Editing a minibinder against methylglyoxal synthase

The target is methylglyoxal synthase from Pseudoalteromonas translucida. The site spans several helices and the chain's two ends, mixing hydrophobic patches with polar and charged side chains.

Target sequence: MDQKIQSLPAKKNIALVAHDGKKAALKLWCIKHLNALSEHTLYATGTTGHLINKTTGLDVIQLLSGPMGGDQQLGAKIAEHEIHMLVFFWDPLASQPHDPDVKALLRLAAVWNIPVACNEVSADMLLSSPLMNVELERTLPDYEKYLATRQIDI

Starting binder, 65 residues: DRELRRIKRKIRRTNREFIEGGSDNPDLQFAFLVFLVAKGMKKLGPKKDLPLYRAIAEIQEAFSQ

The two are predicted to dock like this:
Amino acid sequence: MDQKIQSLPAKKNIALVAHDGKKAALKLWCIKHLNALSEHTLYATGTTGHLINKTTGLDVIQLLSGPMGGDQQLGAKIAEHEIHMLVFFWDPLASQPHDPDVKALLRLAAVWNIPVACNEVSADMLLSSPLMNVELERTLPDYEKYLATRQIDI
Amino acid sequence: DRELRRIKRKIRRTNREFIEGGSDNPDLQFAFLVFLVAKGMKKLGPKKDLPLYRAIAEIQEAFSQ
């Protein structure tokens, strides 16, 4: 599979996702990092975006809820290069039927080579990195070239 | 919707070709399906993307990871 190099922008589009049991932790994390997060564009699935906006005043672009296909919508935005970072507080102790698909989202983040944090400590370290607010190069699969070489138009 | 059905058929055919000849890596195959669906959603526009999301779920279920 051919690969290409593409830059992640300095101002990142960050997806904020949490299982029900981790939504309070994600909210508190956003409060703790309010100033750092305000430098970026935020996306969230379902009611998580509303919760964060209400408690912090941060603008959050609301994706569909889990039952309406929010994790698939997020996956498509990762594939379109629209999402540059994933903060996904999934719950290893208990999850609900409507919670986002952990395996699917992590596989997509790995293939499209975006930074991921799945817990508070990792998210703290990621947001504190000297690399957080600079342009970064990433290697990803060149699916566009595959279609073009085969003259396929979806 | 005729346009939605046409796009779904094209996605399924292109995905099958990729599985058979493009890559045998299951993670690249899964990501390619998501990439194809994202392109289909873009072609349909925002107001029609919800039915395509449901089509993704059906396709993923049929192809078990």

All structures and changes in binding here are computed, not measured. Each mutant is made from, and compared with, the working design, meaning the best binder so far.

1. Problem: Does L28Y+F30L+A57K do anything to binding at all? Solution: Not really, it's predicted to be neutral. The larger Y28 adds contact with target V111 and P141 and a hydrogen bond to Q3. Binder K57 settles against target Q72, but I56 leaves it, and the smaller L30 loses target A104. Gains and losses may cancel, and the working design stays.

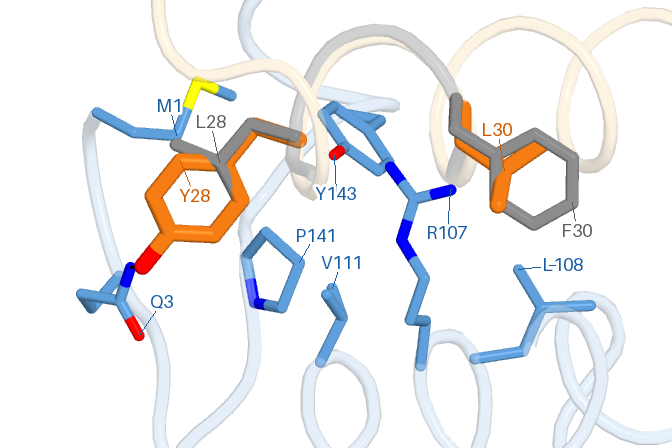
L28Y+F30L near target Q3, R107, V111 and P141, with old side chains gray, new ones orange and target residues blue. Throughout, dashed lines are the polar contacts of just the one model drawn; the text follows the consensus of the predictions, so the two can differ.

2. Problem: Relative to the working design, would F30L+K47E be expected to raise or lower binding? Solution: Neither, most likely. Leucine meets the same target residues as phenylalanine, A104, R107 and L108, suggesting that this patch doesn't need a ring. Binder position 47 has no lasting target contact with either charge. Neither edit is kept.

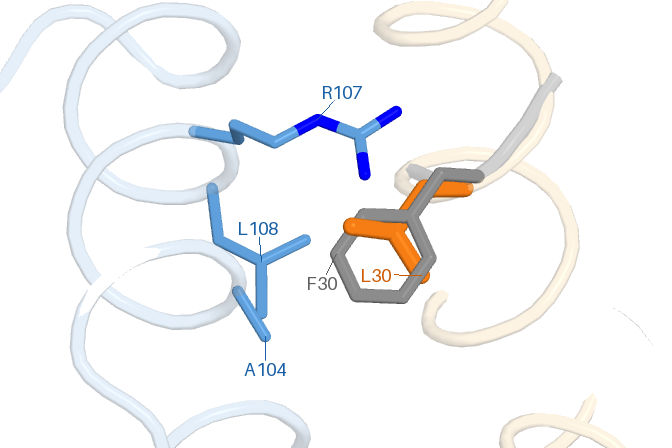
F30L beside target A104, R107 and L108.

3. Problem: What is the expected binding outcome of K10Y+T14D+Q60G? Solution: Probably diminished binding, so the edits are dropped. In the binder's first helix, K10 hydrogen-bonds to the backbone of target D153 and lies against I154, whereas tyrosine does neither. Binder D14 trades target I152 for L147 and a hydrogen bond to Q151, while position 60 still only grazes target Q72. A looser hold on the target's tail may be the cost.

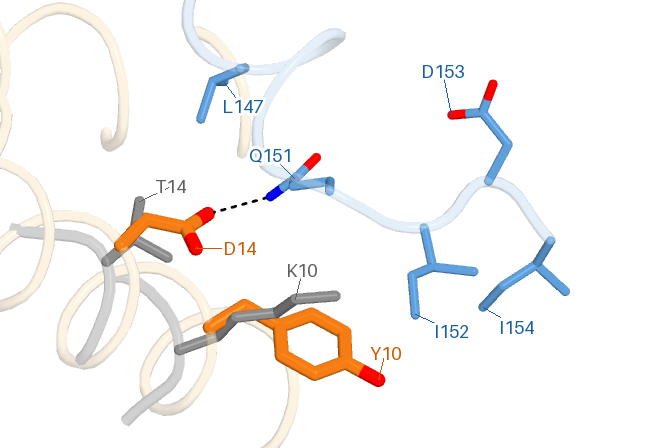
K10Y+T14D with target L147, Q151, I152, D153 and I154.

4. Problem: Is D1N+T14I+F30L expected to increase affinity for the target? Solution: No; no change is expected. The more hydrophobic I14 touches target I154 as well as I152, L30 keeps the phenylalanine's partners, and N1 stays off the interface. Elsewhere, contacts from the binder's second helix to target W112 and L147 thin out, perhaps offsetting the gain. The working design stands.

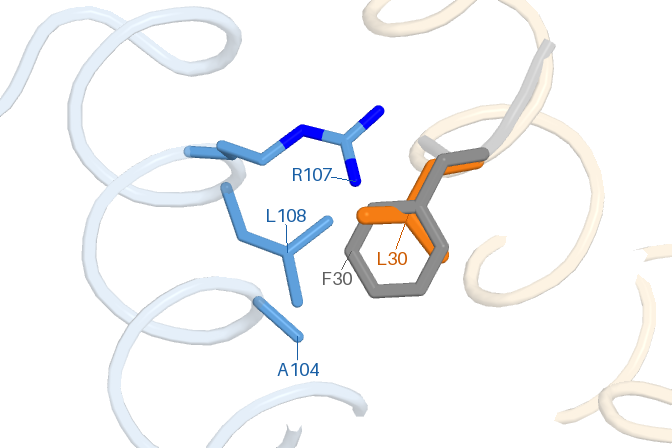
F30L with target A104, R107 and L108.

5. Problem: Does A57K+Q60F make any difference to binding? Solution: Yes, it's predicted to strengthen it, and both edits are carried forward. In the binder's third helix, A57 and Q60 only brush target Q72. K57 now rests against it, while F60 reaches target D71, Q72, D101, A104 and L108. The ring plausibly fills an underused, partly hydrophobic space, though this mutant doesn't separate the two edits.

WORK REQUIRED: Copy whichever lines of the records above contain the word "this".

WRITTEN ANSWER:
The two are predicted to dock like this:
2. Problem: Relative to the working design, would F30L+K47E be expected to raise or lower binding? Solution: Neither, most likely. Leucine meets the same target residues as phenylalanine, A104, R107 and L108, suggesting that this patch doesn't need a ring. Binder position 47 has no lasting target contact with either charge. Neither edit is kept.
5. Problem: Does A57K+Q60F make any difference to binding? Solution: Yes, it's predicted to strengthen it, and both edits are carried forward. In the binder's third helix, A57 and Q60 only brush target Q72. K57 now rests against it, while F60 reaches target D71, Q72, D101, A104 and L108. The ring plausibly fills an underused, partly hydrophobic space, though this mutant doesn't separate the two edits.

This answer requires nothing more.